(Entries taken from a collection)
- - - - - - -

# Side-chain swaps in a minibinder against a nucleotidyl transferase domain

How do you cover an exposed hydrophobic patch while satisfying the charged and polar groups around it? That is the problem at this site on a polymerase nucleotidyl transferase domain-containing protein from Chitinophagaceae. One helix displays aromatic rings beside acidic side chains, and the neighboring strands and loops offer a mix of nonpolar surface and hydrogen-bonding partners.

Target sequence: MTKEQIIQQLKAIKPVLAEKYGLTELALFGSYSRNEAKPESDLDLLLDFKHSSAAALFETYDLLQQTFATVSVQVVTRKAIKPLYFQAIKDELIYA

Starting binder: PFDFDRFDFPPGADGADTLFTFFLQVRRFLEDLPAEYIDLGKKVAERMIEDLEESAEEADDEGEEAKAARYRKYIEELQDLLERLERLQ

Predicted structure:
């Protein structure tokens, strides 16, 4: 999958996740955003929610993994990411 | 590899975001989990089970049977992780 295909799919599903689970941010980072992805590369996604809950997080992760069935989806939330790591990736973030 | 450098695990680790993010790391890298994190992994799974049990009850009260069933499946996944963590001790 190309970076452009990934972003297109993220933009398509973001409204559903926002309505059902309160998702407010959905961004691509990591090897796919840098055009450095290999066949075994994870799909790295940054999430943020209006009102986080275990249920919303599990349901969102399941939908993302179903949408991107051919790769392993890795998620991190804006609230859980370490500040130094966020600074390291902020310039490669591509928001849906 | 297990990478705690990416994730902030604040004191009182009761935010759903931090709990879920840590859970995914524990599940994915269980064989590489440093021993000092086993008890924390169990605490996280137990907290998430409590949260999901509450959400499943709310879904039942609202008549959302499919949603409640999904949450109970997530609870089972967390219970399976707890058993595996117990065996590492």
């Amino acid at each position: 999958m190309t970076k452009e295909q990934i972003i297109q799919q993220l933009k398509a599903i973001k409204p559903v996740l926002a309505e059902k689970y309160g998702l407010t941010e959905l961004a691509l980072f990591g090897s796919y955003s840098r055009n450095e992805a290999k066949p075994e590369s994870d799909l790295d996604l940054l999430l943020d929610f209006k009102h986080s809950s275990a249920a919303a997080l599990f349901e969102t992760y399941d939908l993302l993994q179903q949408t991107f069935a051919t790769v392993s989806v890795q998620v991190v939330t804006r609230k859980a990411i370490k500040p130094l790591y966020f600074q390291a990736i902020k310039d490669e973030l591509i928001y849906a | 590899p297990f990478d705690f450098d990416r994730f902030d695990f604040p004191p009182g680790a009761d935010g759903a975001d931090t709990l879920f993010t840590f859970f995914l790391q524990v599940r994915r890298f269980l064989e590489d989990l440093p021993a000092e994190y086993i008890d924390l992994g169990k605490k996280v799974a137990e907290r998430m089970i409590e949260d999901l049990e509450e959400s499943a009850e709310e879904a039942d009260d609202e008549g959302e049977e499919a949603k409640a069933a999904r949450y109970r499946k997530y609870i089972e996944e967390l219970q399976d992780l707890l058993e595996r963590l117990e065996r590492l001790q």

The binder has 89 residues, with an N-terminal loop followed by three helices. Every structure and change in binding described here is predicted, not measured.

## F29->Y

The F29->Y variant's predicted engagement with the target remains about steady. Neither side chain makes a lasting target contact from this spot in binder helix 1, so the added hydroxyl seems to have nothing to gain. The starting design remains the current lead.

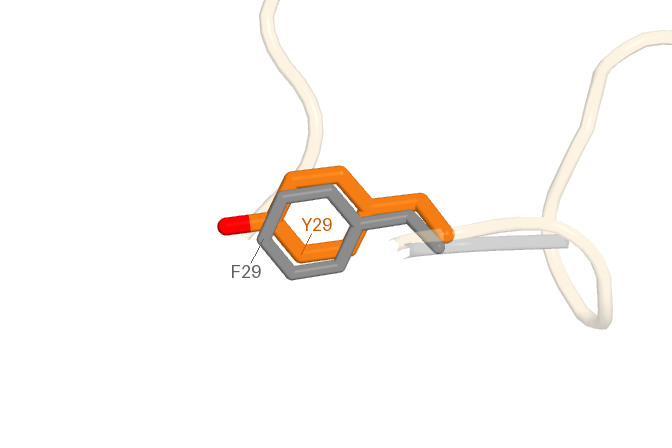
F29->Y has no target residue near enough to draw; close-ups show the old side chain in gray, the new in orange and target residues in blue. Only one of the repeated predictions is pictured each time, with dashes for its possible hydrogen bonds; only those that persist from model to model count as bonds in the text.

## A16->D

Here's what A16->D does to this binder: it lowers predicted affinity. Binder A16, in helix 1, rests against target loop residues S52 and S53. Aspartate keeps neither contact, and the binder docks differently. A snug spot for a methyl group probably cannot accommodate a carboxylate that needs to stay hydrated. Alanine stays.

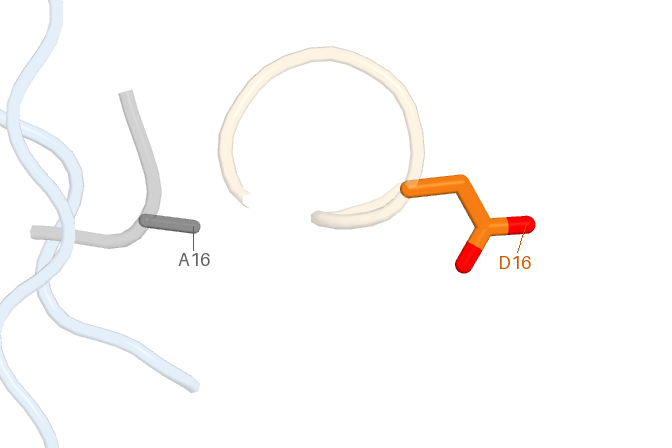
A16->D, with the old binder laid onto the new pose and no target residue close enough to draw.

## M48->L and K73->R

- - - - - - -

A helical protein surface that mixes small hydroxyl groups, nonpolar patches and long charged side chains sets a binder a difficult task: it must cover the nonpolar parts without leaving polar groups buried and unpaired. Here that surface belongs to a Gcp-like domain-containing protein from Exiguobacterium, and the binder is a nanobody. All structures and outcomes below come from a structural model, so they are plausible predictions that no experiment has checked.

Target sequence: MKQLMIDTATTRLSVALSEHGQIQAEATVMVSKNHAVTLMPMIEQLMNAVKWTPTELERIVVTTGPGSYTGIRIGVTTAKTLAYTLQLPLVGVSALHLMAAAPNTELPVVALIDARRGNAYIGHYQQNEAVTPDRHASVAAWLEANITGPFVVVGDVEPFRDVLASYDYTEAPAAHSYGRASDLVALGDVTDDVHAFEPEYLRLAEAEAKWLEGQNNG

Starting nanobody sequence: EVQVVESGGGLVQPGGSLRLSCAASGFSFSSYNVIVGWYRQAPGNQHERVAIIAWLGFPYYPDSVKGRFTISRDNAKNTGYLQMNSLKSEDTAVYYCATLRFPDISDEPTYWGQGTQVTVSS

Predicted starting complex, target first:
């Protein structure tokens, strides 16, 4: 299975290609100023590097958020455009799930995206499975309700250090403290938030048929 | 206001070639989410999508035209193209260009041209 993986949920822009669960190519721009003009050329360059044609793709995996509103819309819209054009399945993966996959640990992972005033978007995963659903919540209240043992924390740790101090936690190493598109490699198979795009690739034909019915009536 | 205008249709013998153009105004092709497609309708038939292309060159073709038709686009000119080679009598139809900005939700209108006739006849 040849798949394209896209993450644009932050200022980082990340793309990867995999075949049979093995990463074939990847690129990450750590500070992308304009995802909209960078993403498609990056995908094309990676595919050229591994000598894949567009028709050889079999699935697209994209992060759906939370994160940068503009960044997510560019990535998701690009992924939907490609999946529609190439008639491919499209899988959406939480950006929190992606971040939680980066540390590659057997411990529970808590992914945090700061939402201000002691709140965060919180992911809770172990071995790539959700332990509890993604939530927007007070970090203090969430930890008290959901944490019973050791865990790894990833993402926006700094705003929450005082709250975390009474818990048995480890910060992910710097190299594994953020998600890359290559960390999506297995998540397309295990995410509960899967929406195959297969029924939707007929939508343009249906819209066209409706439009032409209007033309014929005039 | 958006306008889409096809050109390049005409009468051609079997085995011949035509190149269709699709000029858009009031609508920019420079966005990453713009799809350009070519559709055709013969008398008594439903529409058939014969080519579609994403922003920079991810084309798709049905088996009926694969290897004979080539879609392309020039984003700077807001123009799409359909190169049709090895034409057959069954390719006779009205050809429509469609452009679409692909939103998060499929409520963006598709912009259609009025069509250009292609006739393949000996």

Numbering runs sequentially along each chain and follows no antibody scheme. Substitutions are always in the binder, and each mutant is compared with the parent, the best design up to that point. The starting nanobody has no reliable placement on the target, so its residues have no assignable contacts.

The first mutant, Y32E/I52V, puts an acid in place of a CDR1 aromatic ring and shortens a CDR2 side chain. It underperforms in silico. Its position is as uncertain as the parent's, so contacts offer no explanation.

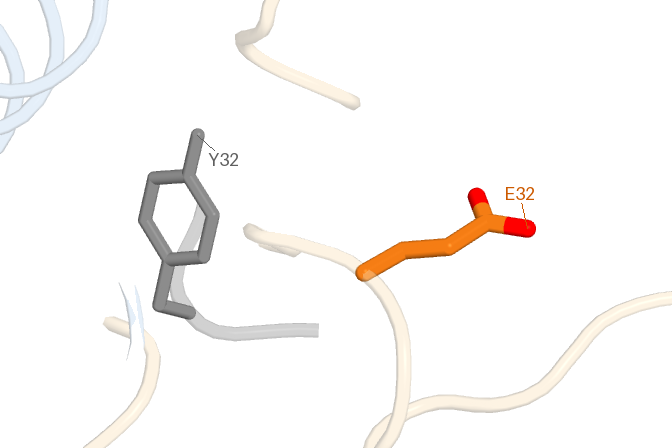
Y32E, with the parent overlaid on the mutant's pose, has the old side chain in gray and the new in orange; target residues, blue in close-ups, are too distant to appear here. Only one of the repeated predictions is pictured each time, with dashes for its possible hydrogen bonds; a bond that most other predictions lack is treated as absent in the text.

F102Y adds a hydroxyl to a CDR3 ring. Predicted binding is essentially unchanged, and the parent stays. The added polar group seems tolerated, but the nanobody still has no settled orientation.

- - - - - - -

» WHAT YOU WILL DO: Among the lines above, which contain the word "model"? Copy every one.

» ANSWER:
F29->Y has no target residue near enough to draw; close-ups show the old side chain in gray, the new in orange and target residues in blue. Only one of the repeated predictions is pictured each time, with dashes for its possible hydrogen bonds; only those that persist from model to model count as bonds in the text.
A helical protein surface that mixes small hydroxyl groups, nonpolar patches and long charged side chains sets a binder a difficult task: it must cover the nonpolar parts without leaving polar groups buried and unpaired. Here that surface belongs to a Gcp-like domain-containing protein from Exiguobacterium, and the binder is a nanobody. All structures and outcomes below come from a structural model, so they are plausible predictions that no experiment has checked.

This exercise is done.